En outre, certains auteurs ont tenté d’améliorer la livraison du TMZ au SNC en manipulant la BHE par d’autres méthodes. D’une part, Jackson et al. a démontré une concentration de TMZ dans le cerveau de rats F344 (non-porteur de tumeur cérébrale) d’environ 60% plus élevée lorsque acheminée par gavage oral suivi de regadenoson IV (Jackson et al., 2016). Le regadenoson est un agoniste des récepteurs d’adénosine (A2A). Les travaux de Carman et al. ont démontré une augmentation de la perméabilité de la BHE au Dextran (70 kDa) chez
la souris et le rat suivant l’administration du regadenoson. L’action du regadenoson semble être reliée à une diminution de l’expression des molécules participant aux jonctions serrées comme zona-occludine-1, claudine 5 et occludine (Carman et al., 2011).
Par ailleurs, les travaux de Reyderman et al. analysant la disposition du TMZ administré par voie IV (200 mg/m2) dans le rat sans tumeur cérébrale ont donné les paramètres pharmacocinétiques (TMZ cérébral) suivant : Cmax 11.4 µg/g; Tmax 0.25 h; ASCinf 21.8 µg*h/g; et t1/2 1.2 h (Reyderman et al., 2004).
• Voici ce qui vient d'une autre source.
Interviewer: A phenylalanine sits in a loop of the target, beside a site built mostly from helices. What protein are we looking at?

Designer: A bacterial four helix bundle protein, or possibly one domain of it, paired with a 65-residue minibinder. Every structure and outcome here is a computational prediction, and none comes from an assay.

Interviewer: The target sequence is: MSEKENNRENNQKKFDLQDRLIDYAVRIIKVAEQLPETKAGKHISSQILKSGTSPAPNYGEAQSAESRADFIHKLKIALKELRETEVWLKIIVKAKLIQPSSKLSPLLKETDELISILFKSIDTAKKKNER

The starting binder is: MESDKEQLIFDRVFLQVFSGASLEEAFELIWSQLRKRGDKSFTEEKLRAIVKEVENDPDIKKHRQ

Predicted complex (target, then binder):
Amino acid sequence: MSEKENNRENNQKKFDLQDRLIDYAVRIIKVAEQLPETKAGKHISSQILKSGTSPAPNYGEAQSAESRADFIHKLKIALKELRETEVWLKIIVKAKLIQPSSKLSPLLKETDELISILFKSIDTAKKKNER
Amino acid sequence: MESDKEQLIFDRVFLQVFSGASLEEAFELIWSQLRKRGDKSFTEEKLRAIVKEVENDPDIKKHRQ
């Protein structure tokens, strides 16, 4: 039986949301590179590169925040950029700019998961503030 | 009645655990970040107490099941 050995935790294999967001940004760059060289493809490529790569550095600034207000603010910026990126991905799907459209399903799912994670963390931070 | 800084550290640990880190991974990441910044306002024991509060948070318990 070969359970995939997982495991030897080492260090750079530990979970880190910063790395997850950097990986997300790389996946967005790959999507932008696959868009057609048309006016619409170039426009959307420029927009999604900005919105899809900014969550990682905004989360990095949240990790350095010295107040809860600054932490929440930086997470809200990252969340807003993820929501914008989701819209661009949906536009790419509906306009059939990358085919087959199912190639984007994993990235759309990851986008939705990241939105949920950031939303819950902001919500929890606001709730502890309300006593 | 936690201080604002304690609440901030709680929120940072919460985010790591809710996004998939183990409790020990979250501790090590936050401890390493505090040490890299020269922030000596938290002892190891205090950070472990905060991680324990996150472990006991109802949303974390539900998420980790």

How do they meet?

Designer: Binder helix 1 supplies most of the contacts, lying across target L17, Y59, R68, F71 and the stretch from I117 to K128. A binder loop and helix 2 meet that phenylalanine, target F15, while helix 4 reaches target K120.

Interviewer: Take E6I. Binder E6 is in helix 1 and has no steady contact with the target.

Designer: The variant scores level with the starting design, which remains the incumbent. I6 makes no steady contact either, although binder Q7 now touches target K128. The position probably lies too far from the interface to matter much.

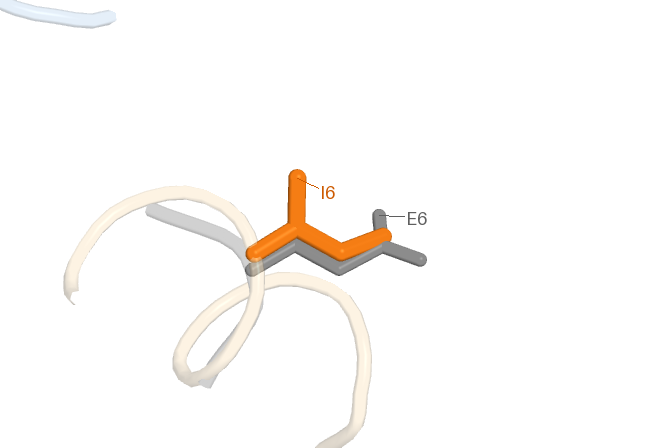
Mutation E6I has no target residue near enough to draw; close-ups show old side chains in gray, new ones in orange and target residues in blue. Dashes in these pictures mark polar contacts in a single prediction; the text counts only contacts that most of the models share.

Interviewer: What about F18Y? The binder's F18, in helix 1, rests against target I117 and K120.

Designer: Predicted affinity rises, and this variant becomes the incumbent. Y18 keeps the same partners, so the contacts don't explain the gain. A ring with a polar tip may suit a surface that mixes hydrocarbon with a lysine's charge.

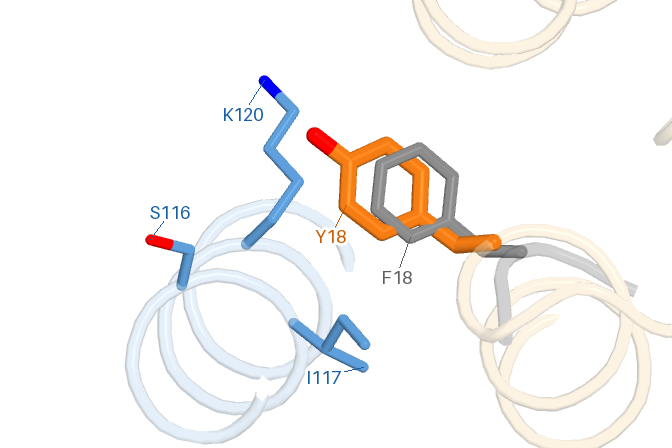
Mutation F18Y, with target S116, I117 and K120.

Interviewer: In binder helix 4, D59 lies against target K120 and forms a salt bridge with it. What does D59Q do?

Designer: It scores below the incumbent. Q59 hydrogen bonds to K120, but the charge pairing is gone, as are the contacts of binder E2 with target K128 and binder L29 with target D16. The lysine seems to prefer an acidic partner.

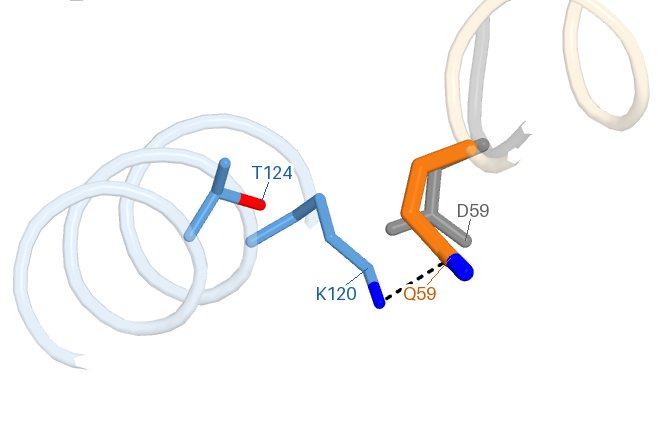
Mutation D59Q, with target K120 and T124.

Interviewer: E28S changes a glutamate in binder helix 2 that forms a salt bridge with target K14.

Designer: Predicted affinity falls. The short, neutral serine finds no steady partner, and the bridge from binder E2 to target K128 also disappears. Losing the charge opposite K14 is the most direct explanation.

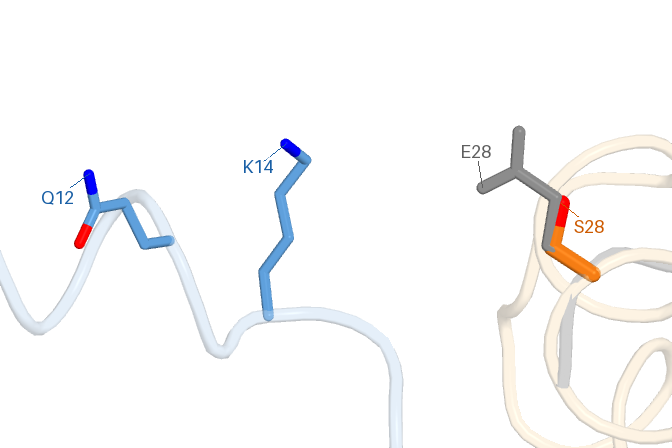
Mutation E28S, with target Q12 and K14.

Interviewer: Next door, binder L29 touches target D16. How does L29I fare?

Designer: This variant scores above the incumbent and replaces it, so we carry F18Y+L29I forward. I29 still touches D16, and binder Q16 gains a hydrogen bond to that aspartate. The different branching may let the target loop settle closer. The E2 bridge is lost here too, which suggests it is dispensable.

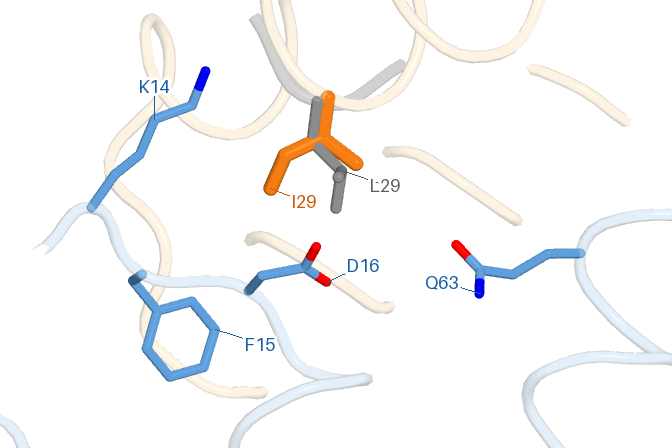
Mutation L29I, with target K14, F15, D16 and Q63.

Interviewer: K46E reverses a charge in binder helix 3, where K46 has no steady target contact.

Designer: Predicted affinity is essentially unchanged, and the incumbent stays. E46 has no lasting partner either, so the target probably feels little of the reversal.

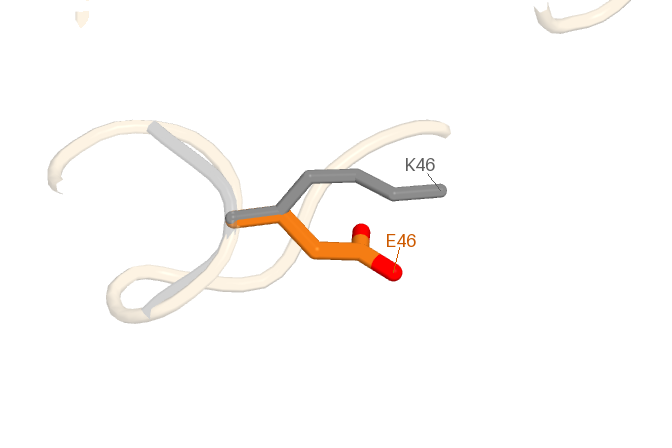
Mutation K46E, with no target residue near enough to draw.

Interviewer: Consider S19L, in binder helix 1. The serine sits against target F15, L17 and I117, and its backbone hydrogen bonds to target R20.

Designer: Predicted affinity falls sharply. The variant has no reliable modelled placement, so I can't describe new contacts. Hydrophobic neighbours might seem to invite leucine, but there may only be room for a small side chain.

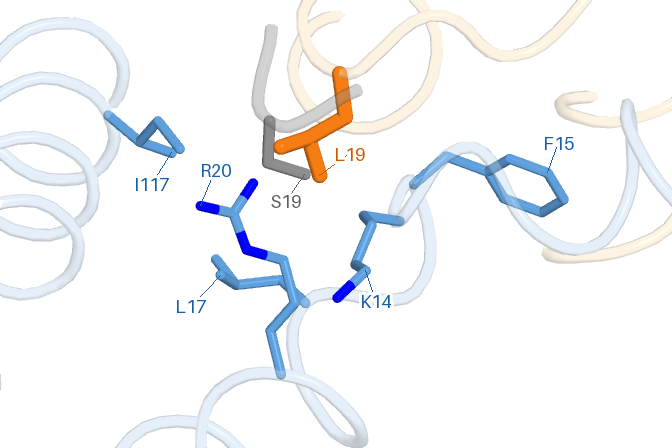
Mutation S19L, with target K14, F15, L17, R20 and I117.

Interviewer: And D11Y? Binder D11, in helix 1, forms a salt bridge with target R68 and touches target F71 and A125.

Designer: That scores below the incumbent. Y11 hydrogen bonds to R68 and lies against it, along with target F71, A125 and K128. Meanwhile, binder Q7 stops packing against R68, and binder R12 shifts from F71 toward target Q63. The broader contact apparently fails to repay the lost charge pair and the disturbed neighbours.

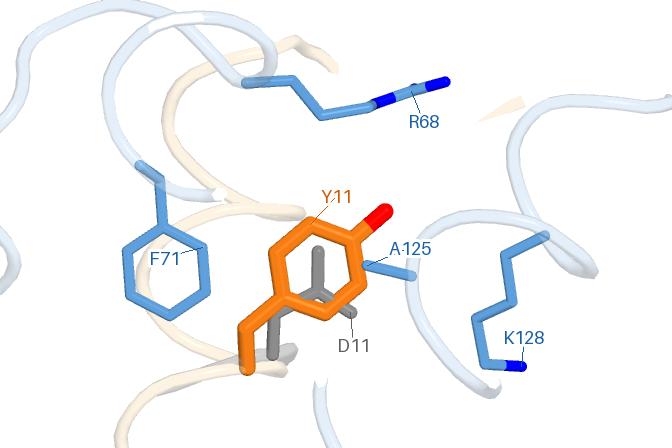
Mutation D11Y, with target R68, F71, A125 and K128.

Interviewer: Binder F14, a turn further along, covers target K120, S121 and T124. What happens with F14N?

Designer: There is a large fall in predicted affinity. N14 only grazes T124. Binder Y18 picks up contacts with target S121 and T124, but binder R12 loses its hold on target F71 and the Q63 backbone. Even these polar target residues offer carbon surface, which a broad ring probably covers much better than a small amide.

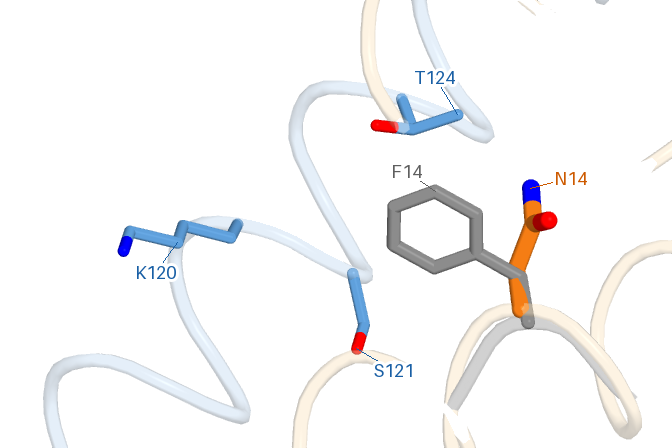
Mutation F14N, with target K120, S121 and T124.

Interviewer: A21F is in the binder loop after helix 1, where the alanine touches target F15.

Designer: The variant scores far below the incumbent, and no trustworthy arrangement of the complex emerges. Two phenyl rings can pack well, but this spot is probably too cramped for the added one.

Ces données sont comparables à nos paramètres de distribution intratumorale d’une même dose de TMZ IV, appuyant ainsi la validité de notre méthode (Cmax 10.582 µg/g; Tmax 0.25 h; AUCinf 25.867 µg*h/g; et t1/2 1.51 h).
Enfin, nous sommes les premiers à effectuer la quantification du TMZ dans un modèle murin porteur de tumeur cérébrale primaire. La caractérisation de la distribution du TMZ dans un modèle animal de gliome malin est primordiale car il s’agit de l’agent thérapeutique utilisé dans le traitement standard du glioblastome chez l’humain. Ainsi, ces informations serviront de données de références pour l’étude de divers composés dans ce modèle expérimental.